* _Assignment_
Reproduce the lines below exactly, from the one containing "## 6. Y59P/D103S" through the one containing "Binder Asn102 still", both included. Leave out any pictures.

* _Available data_
----

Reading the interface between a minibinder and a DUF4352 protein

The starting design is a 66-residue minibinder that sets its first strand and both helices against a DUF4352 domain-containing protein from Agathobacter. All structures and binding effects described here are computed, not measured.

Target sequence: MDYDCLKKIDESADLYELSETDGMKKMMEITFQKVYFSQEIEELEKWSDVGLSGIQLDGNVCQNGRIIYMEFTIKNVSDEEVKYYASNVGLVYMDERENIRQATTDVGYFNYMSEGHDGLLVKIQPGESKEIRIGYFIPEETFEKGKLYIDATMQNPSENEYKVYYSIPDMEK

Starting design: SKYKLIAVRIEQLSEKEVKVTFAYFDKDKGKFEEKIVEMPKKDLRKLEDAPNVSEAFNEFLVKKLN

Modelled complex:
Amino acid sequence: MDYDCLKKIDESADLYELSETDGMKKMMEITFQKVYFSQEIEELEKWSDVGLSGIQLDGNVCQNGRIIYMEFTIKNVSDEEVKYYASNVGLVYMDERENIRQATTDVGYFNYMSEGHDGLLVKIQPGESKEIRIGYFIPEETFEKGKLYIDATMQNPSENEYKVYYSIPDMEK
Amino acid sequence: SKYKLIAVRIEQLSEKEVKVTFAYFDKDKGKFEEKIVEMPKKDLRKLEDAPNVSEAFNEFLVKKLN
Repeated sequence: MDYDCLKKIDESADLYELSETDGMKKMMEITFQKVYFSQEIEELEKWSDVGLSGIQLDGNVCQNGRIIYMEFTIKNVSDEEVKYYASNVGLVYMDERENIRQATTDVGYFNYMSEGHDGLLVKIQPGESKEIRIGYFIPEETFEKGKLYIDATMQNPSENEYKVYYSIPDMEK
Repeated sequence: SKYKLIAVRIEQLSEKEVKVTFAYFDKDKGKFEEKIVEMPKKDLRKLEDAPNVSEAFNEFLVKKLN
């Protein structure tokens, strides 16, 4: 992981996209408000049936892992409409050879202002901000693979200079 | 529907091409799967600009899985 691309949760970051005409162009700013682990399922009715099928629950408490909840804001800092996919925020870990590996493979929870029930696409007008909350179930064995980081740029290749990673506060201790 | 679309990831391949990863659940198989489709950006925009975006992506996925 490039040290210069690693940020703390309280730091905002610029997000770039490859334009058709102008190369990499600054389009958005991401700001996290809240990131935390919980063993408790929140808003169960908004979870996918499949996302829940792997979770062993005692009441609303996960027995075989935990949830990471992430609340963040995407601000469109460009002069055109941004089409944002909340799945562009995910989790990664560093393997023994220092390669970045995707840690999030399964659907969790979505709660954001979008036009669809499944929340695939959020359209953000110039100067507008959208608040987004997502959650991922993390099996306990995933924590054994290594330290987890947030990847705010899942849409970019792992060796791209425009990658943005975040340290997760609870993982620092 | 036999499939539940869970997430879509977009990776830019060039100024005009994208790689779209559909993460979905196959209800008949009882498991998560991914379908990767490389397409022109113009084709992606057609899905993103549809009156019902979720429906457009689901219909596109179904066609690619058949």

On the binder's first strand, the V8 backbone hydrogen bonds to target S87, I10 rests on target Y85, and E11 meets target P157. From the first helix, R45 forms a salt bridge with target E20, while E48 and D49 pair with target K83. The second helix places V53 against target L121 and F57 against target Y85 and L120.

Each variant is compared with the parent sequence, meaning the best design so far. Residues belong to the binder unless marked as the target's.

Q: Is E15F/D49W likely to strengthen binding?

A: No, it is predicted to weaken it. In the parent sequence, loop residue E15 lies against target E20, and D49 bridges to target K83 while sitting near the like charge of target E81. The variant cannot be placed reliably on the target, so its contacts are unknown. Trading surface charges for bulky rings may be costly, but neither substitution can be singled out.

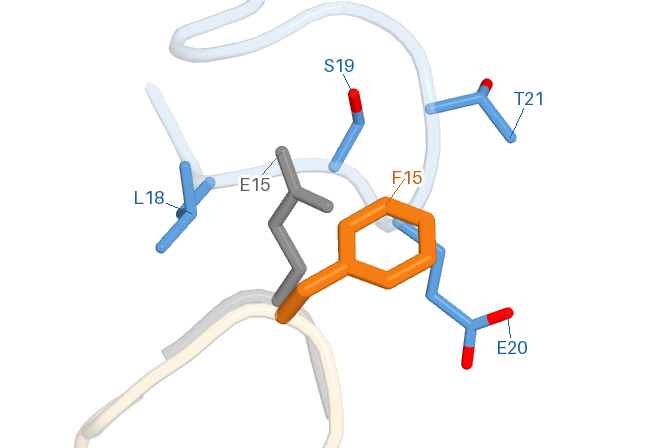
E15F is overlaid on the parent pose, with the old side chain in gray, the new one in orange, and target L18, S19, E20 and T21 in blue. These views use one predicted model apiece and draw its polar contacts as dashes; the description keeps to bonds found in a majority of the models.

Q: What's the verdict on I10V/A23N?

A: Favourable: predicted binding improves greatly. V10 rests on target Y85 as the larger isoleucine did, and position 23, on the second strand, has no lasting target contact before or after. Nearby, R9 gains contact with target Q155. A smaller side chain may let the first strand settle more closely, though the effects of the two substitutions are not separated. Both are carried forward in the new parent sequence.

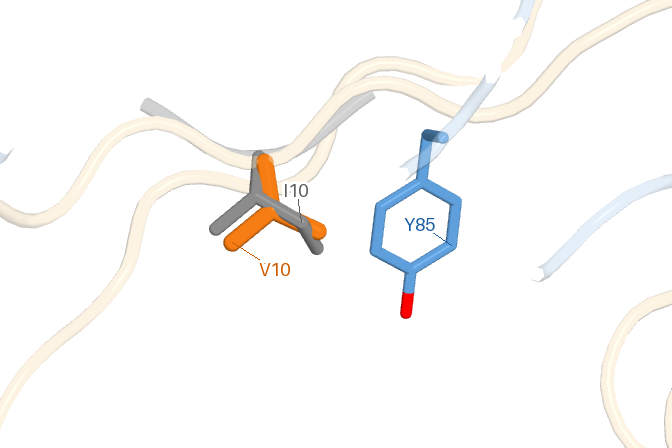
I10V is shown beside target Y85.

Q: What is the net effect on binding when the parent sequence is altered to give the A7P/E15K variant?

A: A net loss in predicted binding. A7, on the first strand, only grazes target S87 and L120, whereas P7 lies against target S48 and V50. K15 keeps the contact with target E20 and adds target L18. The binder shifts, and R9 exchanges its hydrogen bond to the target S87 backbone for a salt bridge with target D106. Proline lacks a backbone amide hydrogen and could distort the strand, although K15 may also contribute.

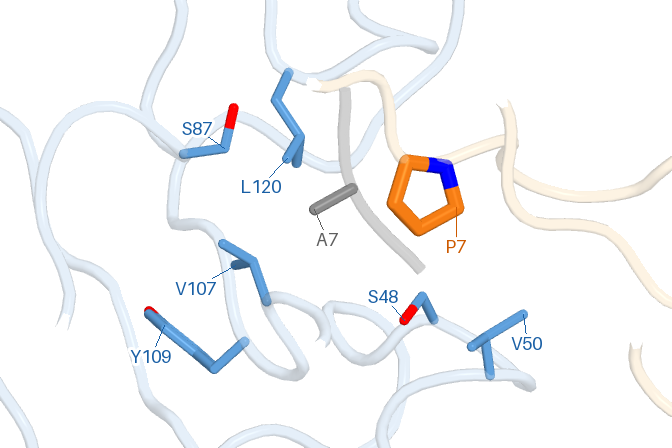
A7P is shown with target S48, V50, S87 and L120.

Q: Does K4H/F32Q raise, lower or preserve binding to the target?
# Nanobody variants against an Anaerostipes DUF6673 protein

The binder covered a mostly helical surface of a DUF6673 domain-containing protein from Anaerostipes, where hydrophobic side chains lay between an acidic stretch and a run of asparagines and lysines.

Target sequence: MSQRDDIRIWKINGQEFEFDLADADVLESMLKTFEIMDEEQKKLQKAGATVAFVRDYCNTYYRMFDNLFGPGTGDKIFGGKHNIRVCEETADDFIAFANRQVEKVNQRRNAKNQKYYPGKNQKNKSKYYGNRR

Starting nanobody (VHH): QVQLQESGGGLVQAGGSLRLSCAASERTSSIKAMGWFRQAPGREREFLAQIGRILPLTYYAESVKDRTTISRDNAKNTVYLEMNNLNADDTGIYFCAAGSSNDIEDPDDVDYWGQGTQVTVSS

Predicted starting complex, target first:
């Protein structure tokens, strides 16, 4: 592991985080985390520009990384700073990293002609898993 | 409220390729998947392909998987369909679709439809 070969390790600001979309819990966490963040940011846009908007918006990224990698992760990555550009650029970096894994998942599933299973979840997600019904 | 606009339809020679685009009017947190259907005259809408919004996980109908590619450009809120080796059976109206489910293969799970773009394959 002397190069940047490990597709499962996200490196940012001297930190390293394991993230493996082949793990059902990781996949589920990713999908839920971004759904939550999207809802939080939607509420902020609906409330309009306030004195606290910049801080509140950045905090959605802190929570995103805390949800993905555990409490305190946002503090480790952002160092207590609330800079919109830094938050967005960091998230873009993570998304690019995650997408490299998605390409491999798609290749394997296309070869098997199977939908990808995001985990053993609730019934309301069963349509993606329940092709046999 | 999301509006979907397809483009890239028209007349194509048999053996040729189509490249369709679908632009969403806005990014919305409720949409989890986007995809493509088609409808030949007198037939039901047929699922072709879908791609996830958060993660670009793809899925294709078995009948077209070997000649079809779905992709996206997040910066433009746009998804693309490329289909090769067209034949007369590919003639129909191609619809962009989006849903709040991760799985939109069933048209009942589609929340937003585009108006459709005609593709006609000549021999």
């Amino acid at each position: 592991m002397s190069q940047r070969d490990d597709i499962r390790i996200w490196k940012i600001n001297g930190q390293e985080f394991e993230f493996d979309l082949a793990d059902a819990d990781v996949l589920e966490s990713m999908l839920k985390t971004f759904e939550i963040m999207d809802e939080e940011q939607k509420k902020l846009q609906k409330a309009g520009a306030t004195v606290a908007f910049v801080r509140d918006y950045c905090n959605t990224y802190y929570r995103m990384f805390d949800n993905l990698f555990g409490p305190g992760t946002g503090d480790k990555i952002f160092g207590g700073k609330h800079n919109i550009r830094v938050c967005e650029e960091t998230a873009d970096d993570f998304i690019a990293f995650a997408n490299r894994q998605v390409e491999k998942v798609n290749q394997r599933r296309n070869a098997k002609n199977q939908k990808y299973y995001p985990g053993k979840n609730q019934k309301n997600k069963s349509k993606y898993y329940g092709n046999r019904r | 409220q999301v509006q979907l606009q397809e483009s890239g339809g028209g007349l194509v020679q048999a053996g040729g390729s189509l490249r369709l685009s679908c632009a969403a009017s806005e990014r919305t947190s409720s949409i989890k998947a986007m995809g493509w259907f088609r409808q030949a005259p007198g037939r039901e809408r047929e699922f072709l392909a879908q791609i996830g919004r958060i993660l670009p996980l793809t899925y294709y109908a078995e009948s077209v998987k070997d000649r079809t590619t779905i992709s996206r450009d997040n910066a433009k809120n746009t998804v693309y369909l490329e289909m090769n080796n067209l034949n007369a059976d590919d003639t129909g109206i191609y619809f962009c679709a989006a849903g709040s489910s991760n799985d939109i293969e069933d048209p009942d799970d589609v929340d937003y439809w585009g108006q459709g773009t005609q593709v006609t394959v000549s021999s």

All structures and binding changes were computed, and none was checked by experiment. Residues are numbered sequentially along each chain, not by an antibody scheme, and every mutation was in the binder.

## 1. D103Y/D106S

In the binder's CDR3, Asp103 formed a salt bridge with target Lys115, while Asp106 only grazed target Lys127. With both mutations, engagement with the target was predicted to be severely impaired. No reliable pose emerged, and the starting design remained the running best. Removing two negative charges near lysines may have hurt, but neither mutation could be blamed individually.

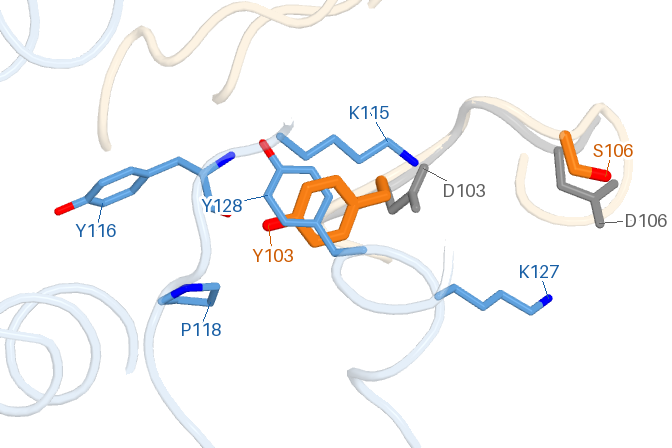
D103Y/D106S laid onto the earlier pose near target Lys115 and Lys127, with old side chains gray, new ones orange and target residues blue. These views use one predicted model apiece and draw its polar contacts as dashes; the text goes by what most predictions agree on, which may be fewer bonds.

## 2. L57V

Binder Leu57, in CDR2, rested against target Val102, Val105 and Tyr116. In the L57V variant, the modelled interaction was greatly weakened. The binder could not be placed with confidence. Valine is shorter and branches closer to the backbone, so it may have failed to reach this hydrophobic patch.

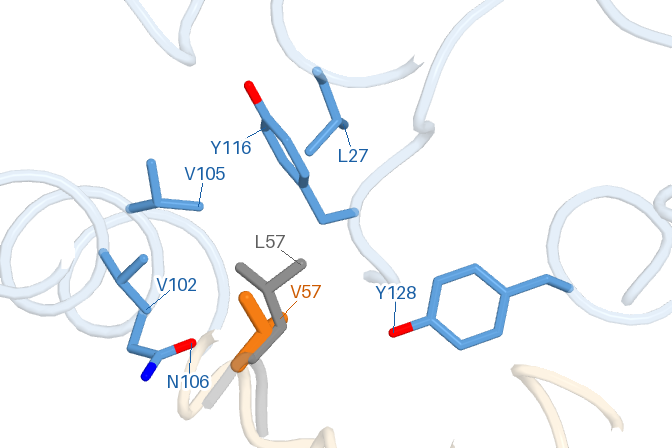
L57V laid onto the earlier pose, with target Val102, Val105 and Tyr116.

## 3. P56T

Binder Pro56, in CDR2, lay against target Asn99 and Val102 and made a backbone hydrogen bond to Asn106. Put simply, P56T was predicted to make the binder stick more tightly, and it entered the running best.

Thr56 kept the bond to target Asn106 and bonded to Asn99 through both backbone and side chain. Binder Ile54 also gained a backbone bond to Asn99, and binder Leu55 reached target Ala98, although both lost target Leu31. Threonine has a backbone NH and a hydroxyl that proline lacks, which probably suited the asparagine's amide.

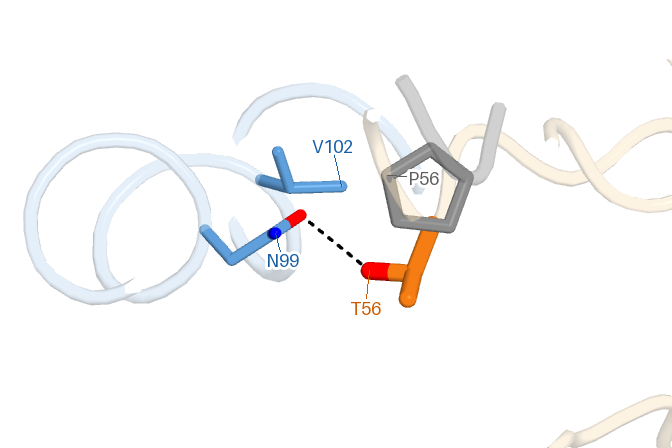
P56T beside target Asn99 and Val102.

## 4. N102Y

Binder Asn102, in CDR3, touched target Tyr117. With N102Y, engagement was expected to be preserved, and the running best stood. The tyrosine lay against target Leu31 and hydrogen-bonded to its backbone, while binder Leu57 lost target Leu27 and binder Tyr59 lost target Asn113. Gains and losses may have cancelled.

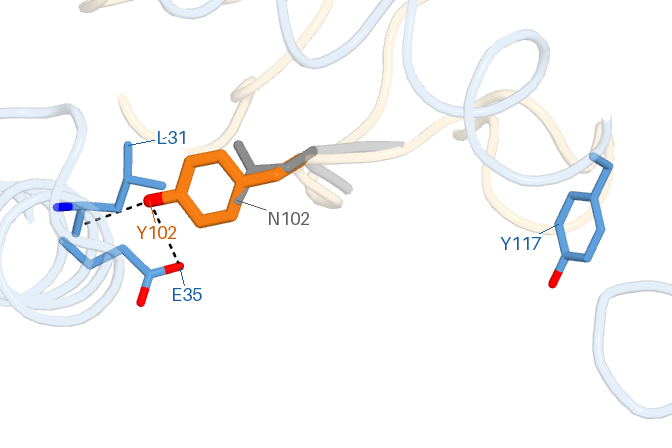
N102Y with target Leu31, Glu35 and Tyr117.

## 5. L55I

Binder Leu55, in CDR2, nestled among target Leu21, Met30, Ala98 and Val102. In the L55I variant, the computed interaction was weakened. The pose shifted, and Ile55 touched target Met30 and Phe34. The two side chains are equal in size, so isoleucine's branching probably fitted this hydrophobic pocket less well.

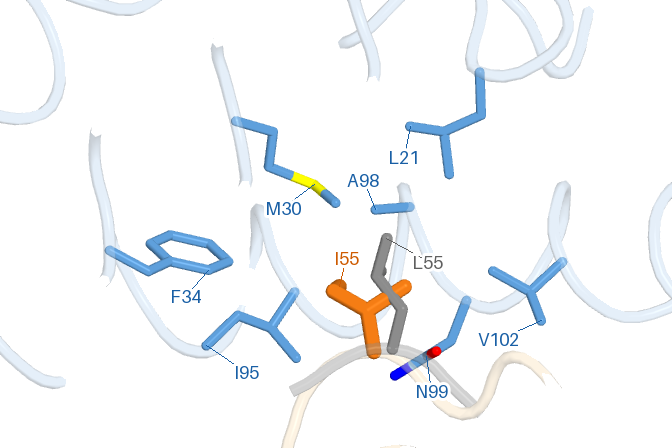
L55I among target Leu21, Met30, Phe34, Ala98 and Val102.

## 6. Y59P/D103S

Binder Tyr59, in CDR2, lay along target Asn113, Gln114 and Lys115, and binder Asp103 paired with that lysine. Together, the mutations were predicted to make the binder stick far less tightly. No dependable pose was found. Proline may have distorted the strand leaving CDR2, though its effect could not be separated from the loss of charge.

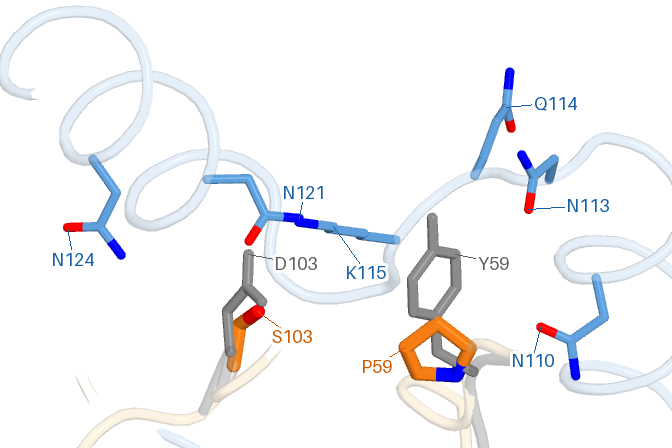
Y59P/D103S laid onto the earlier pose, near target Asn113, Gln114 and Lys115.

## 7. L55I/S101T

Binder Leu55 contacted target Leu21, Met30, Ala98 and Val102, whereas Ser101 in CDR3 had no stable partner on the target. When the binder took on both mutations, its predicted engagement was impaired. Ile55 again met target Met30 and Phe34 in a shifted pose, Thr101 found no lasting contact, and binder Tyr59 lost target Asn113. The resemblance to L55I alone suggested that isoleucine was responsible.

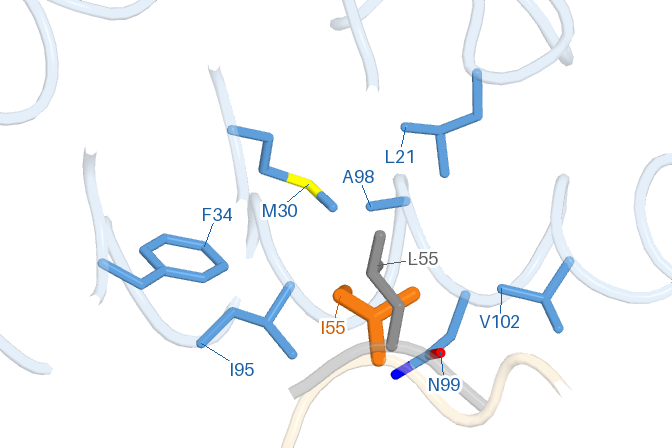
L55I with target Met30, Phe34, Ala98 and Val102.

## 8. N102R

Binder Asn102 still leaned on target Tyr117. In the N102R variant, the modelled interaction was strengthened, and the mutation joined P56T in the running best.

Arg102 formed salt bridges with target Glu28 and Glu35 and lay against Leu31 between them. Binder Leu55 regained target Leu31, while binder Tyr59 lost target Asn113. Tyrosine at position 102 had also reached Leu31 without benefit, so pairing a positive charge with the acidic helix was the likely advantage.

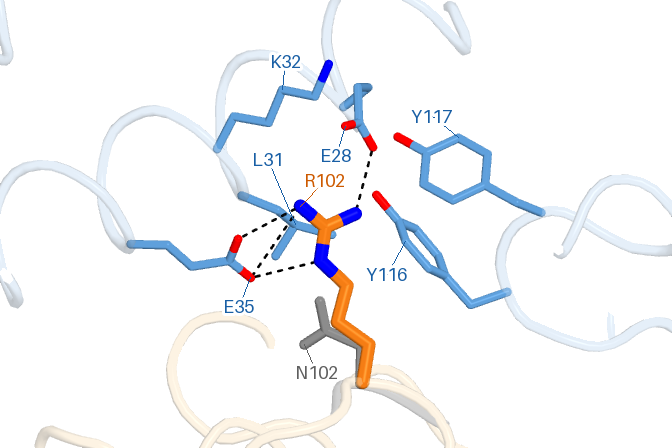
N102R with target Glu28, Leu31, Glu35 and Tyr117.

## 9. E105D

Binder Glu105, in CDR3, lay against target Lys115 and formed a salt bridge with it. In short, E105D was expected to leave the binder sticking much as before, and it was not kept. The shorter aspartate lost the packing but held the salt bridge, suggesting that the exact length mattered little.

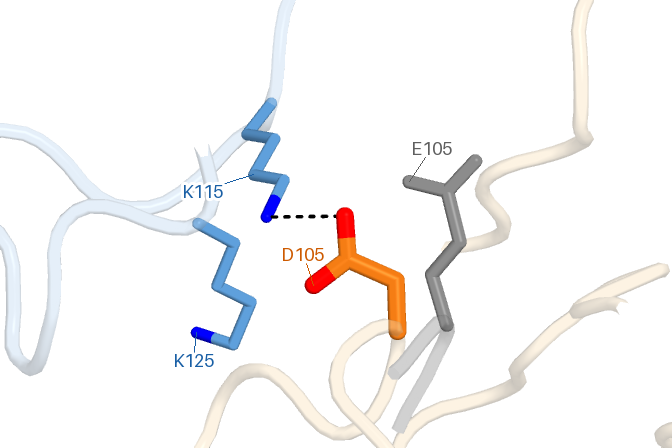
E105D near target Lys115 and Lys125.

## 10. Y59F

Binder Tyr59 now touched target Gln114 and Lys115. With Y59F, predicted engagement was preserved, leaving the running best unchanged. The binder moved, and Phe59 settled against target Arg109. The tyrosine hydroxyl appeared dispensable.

----

* _Exercise result_
## 6. Y59P/D103S

Binder Tyr59, in CDR2, lay along target Asn113, Gln114 and Lys115, and binder Asp103 paired with that lysine. Together, the mutations were predicted to make the binder stick far less tightly. No dependable pose was found. Proline may have distorted the strand leaving CDR2, though its effect could not be separated from the loss of charge.

Y59P/D103S laid onto the earlier pose, near target Asn113, Gln114 and Lys115.

## 7. L55I/S101T

Binder Leu55 contacted target Leu21, Met30, Ala98 and Val102, whereas Ser101 in CDR3 had no stable partner on the target. When the binder took on both mutations, its predicted engagement was impaired. Ile55 again met target Met30 and Phe34 in a shifted pose, Thr101 found no lasting contact, and binder Tyr59 lost target Asn113. The resemblance to L55I alone suggested that isoleucine was responsible.

L55I with target Met30, Phe34, Ala98 and Val102.

## 8. N102R

Binder Asn102 still leaned on target Tyr117. In the N102R variant, the modelled interaction was strengthened, and the mutation joined P56T in the running best.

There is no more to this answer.